If you noticed, when we put the undermonetisation of Lega Basket Serie A’s and EuroLeague’s broadcast revenues into numbers and ratios, the former’s undermonetisation is even more gross. Well, because, ever since EL’s league format was put into practice, its broadcast revenues have increased. But I also think it’s because the product simply carves out better engagement and more consumption out of its viewership base. That product is not something Lega Basket Serie A can offer, because they don’t have that high quality brand of collective basketball from top to the bottom of the league table like EuroLeague has. I reckon actually the lower basketball quality a team has, closer to NBA style of basketball they play in Europe, except with FIBA ruleset and at a slower pace. This isn’t to say NBA basketball is lower quality, I figure it just occurs as a result of similar squad mechanics stemming from different reasons.
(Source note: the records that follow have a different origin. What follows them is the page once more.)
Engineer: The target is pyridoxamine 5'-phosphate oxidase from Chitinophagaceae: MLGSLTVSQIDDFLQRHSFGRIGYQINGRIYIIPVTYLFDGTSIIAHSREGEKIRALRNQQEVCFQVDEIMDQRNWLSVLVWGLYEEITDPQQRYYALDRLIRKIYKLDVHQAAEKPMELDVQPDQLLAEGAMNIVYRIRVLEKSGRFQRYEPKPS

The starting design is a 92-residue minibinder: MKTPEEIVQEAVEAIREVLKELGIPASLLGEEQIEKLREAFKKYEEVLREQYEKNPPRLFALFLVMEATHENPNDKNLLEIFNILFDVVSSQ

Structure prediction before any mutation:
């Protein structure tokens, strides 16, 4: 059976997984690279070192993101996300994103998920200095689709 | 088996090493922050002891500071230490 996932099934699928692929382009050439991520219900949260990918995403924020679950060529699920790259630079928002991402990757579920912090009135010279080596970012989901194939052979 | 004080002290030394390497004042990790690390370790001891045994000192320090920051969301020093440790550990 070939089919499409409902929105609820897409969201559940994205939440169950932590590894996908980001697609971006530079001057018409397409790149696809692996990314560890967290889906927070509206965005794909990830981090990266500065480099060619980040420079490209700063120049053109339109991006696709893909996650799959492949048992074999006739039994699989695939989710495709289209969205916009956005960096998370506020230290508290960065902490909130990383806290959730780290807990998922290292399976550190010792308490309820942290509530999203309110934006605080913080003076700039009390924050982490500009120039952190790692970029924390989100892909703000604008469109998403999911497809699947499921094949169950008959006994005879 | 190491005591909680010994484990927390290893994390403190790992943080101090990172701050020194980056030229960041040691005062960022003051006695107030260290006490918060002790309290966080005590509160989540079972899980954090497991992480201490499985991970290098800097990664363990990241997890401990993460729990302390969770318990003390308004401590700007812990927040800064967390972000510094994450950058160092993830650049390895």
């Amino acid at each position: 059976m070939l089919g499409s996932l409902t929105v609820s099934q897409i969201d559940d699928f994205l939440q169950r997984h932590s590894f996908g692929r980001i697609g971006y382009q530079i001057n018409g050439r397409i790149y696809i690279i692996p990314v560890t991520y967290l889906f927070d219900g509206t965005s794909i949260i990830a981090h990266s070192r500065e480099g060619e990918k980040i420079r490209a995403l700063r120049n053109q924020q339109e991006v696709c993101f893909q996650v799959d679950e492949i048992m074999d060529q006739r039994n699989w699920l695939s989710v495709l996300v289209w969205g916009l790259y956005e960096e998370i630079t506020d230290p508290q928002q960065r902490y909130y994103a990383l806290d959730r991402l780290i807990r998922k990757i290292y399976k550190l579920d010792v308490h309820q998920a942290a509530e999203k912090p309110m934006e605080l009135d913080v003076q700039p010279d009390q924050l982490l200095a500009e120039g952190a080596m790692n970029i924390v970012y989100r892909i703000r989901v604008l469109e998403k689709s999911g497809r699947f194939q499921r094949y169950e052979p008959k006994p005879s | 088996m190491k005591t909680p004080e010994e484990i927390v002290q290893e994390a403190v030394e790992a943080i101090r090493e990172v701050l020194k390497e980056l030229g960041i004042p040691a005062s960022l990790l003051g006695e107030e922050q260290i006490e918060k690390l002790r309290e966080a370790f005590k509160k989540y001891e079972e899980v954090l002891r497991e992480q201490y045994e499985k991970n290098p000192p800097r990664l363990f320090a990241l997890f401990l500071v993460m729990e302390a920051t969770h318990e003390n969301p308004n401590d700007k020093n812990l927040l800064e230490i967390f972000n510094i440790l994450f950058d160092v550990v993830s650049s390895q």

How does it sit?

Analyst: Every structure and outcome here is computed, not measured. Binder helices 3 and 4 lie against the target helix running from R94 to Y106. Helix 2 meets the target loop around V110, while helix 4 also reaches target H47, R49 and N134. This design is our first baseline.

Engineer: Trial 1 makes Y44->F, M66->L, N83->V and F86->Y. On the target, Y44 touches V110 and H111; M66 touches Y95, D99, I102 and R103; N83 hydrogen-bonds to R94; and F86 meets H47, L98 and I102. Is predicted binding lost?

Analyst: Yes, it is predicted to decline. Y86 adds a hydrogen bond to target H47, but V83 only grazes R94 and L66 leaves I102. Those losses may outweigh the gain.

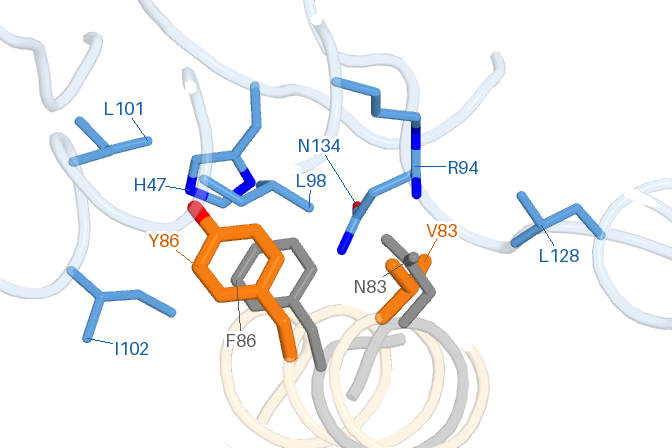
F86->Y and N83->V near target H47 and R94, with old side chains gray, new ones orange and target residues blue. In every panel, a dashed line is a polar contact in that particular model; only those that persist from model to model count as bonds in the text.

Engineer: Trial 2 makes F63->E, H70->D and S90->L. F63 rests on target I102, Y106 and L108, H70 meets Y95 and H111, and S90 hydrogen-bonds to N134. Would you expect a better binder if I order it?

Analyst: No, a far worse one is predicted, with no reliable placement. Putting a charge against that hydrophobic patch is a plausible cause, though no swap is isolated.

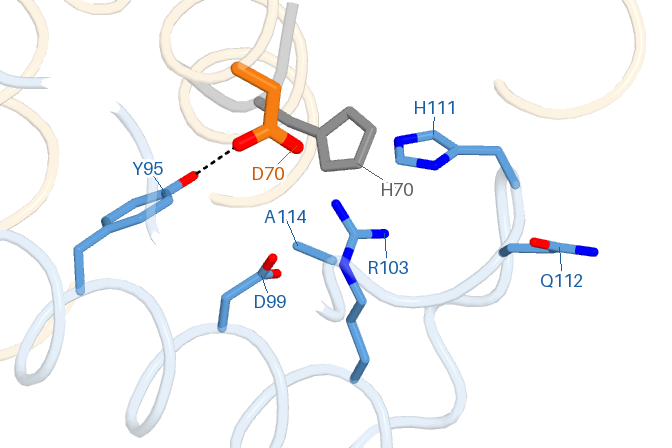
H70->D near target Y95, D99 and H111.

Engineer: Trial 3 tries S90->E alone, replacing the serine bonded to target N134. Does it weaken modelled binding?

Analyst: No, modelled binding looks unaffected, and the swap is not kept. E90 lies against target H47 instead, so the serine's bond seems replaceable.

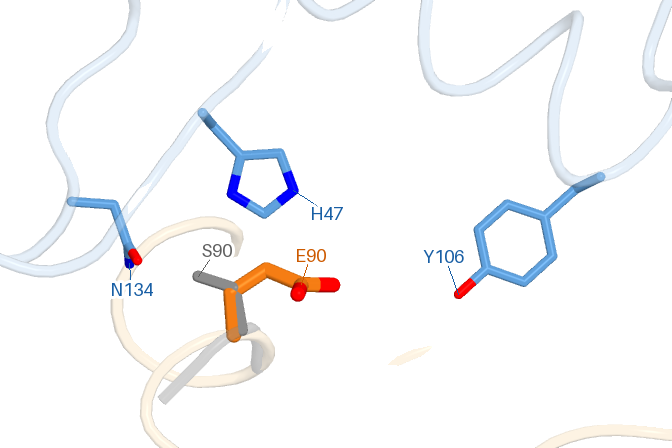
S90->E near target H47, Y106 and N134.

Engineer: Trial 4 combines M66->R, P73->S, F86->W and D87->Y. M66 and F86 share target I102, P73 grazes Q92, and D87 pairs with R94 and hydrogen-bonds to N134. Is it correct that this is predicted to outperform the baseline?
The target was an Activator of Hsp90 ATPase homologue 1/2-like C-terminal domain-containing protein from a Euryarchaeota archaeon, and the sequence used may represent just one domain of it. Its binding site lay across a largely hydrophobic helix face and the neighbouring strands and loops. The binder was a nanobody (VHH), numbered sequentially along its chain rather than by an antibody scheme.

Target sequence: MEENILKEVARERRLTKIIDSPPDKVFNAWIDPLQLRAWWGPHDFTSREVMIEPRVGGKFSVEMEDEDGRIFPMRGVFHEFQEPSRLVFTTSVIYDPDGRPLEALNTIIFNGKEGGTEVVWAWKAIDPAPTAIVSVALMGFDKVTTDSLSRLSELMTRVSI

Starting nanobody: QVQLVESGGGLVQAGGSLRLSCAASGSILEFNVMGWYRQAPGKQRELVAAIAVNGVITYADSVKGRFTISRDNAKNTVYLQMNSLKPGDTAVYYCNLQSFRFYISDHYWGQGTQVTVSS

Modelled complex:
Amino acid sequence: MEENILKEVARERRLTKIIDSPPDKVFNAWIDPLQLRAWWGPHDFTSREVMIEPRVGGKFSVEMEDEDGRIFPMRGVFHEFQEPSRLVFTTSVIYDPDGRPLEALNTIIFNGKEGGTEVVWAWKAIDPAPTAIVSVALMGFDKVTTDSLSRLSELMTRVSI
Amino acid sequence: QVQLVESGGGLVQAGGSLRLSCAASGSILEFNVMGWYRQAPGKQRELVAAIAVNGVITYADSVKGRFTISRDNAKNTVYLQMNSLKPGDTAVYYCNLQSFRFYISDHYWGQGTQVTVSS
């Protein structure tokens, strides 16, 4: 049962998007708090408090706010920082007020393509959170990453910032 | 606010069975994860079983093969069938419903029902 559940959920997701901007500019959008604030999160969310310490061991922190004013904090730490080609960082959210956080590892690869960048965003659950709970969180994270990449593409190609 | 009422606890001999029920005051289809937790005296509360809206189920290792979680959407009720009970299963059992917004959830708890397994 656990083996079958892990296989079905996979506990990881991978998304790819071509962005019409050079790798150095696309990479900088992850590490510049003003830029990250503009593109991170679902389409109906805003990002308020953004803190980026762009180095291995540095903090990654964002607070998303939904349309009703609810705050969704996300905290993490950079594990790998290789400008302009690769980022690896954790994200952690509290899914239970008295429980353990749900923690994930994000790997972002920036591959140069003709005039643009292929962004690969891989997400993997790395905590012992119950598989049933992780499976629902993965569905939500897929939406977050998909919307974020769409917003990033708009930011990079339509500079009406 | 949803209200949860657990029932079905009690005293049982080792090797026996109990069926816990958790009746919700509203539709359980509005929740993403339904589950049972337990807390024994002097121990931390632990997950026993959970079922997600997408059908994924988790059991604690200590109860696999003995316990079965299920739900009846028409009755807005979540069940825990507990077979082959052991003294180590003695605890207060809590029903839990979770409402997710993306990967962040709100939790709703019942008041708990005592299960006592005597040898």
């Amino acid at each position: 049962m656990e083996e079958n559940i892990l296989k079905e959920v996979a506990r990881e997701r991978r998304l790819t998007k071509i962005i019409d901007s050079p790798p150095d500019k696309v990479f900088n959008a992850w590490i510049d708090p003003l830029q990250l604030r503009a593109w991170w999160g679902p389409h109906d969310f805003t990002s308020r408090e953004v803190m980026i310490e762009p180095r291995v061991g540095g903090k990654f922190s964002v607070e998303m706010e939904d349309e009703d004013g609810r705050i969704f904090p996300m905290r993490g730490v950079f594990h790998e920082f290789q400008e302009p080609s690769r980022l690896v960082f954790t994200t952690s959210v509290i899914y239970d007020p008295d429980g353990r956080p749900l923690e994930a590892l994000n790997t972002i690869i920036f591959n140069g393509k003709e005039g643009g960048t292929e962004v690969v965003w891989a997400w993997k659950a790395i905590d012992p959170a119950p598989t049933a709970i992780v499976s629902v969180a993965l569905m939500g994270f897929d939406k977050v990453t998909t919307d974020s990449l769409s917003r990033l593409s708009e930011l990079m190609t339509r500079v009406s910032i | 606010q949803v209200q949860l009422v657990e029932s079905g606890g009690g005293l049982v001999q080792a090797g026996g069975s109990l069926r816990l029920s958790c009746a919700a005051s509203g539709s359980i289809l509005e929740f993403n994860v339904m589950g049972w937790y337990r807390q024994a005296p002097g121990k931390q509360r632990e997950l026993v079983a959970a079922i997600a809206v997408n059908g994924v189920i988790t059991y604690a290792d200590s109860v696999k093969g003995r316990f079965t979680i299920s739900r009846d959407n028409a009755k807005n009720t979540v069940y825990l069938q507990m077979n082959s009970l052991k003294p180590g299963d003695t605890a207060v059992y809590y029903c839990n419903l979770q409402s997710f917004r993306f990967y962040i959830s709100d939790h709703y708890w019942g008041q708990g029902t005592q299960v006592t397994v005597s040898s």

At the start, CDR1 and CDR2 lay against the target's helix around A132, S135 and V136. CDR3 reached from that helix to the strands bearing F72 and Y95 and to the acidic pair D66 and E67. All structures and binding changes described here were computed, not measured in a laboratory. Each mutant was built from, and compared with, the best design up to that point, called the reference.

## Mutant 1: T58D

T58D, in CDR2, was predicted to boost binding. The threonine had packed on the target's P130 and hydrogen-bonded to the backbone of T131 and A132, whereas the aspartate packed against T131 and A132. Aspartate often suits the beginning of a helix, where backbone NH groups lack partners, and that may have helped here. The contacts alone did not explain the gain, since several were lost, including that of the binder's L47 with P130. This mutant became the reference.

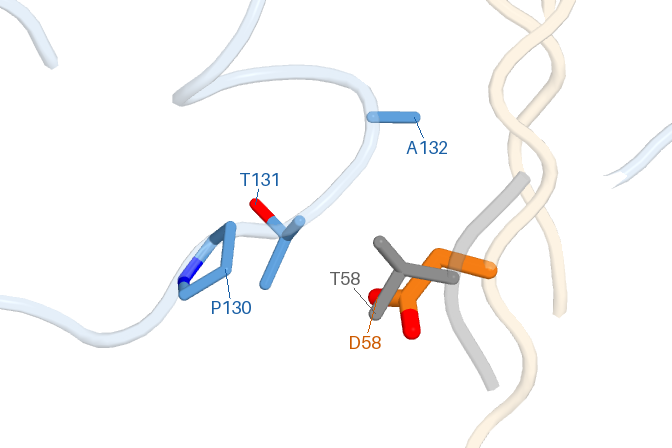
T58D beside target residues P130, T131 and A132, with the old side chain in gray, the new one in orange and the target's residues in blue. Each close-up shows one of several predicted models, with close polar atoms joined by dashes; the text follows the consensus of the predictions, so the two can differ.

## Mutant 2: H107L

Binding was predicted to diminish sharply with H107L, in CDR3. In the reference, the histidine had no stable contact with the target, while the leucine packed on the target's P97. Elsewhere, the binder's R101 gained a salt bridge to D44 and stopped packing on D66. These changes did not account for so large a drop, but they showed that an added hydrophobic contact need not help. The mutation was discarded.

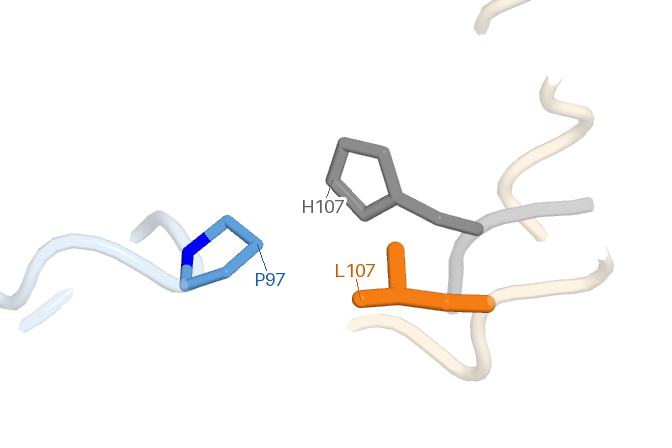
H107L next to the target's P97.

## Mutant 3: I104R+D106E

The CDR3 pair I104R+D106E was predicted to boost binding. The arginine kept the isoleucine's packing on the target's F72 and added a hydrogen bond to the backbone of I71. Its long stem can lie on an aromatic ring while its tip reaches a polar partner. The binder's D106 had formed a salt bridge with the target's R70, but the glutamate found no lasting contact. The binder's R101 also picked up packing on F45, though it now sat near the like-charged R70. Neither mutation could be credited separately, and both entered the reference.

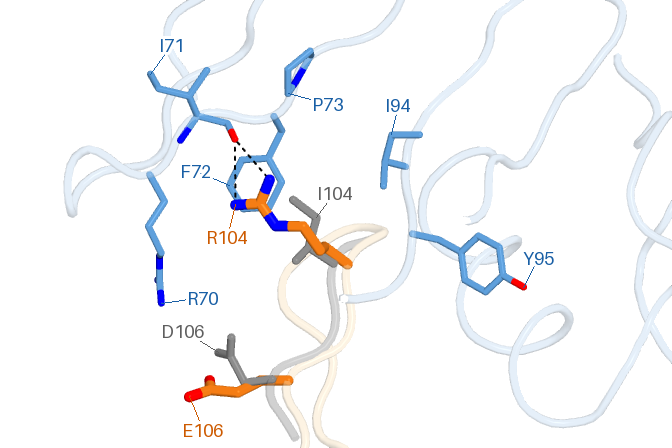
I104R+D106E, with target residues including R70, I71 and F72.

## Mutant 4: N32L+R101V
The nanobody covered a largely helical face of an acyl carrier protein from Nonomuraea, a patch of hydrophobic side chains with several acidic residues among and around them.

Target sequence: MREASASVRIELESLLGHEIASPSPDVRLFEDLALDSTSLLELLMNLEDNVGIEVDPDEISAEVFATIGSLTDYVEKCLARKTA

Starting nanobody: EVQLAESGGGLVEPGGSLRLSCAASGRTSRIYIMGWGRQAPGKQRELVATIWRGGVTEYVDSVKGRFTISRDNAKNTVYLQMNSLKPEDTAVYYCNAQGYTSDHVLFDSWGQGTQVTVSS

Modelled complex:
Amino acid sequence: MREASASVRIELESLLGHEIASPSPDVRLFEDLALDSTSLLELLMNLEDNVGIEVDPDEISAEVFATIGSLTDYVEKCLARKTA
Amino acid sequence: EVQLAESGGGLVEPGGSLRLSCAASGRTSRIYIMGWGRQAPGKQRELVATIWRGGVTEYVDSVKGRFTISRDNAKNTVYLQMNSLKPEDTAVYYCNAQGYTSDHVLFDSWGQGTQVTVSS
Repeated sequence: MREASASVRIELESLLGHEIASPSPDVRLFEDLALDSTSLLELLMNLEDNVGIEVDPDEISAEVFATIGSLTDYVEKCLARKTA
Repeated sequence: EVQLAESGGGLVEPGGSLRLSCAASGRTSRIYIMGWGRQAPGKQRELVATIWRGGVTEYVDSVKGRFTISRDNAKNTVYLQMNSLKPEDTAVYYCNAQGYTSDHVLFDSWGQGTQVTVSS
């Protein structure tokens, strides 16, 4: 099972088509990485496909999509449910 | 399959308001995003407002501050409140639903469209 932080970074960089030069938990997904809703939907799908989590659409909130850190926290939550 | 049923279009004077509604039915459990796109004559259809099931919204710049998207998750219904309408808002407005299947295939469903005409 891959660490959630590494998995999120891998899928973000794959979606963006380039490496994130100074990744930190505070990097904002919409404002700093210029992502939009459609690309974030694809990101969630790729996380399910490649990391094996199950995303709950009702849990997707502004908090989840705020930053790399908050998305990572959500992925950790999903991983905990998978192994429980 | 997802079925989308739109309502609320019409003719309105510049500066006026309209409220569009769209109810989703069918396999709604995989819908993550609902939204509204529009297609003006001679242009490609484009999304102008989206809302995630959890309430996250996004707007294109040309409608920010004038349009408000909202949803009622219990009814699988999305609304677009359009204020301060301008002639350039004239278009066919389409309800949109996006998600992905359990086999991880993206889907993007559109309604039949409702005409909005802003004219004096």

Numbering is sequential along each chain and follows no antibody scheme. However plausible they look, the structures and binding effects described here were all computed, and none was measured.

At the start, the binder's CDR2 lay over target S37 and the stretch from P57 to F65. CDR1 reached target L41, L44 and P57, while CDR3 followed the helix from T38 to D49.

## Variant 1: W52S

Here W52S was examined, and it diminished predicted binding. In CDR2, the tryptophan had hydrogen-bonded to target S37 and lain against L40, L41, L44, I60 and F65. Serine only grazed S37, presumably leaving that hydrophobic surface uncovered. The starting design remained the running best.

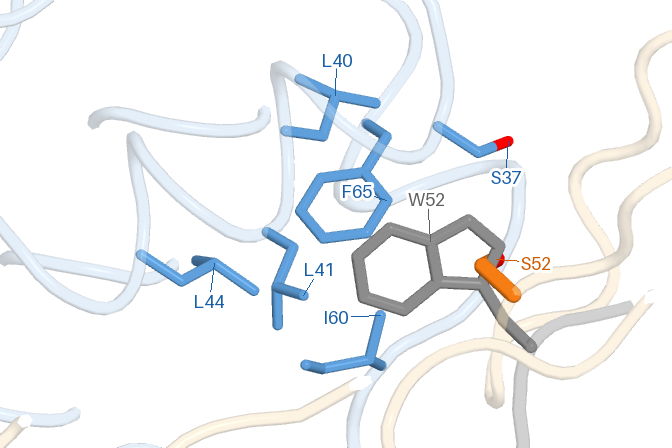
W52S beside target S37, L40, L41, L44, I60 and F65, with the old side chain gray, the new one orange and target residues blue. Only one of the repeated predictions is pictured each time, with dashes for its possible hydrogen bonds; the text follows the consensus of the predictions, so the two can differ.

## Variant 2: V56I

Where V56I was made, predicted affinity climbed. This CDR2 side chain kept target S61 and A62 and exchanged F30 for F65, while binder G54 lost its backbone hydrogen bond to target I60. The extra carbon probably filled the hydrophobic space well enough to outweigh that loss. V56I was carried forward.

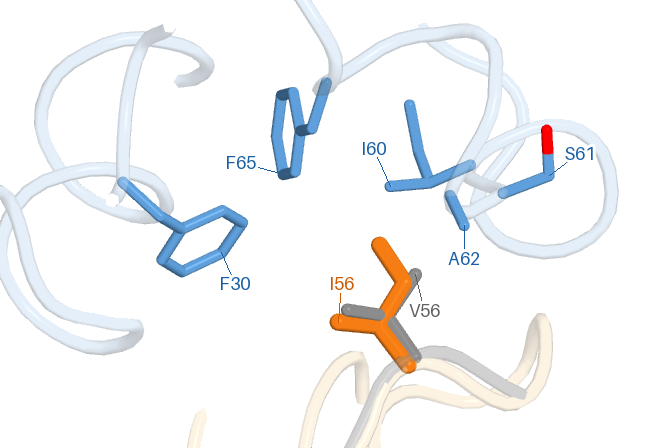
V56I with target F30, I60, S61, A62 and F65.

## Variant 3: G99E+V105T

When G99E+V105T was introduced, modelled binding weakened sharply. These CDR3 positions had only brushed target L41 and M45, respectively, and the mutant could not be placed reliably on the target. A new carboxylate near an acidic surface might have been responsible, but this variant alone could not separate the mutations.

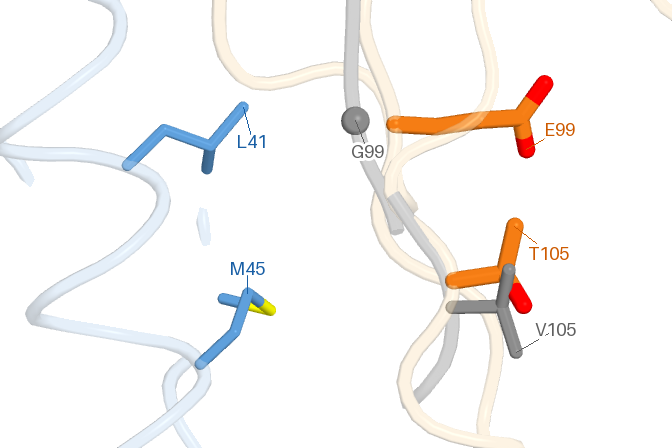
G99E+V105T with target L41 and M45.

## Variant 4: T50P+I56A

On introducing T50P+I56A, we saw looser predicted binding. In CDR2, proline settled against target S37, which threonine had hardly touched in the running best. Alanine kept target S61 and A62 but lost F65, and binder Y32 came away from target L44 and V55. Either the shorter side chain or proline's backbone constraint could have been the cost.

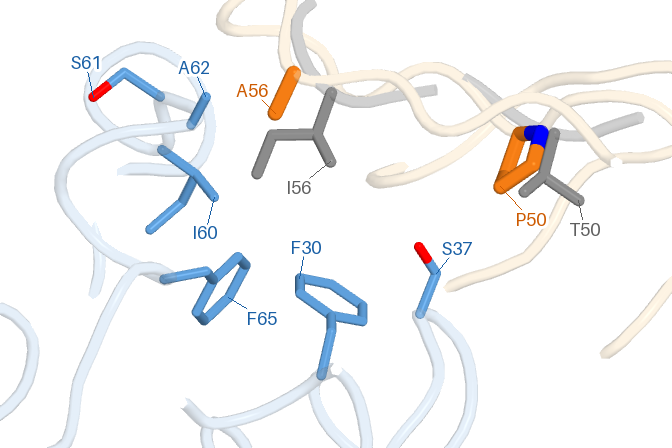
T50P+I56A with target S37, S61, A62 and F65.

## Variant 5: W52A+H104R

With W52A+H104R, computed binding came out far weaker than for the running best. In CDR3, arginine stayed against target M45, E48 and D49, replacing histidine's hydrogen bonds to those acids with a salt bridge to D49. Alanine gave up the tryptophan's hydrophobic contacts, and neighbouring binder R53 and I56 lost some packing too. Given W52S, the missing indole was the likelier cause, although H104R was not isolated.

Nevertheless, I think the engagement & consumption from the side of general basketball fandom especially, is quite low when it comes to teams who do not carry the features of high level European basketball.
This reveals another potential threat then. If EuroLeague’s revenue is going to keep going up and up, and if domestic leagues are going to have stagnant revenues, regardless of how any external condition affects Euroball, that in and of itself is bound to destroy the club basketball structure. There are already multiple EuroLeague shareholder clubs whose managements want to break away from domestic leagues completely. It makes immediate financial sense for them, especially if they don’t see the potential of economic growth from their domestic leagues. EL clubs properly closing the league and being absent from their domestic competitions would certainly crush the club basketball structure as we know it. I am aware there are some amongst people who are only interested in EuroLeague, that want to see this happen. However it is obvious this would utterly ruin all the other significant, historically important and communally relevant basketball clubs and therefore as a basketball fan it is not something I can ever support.
To sum up, European basketball economy is lagging on a fragile ground, being succumbed by external conditions and having even more dangerous internal threats looming. The only way to resolve these issues is to cultivate the entire ecosystem. There are significant roadblocks on that path also, exactly none of this is even remotely straightforward. But as this piece already reached 6k words, the necessary framework of action to solve these externally present and immanently imminent issues is better off to be examined in another piece.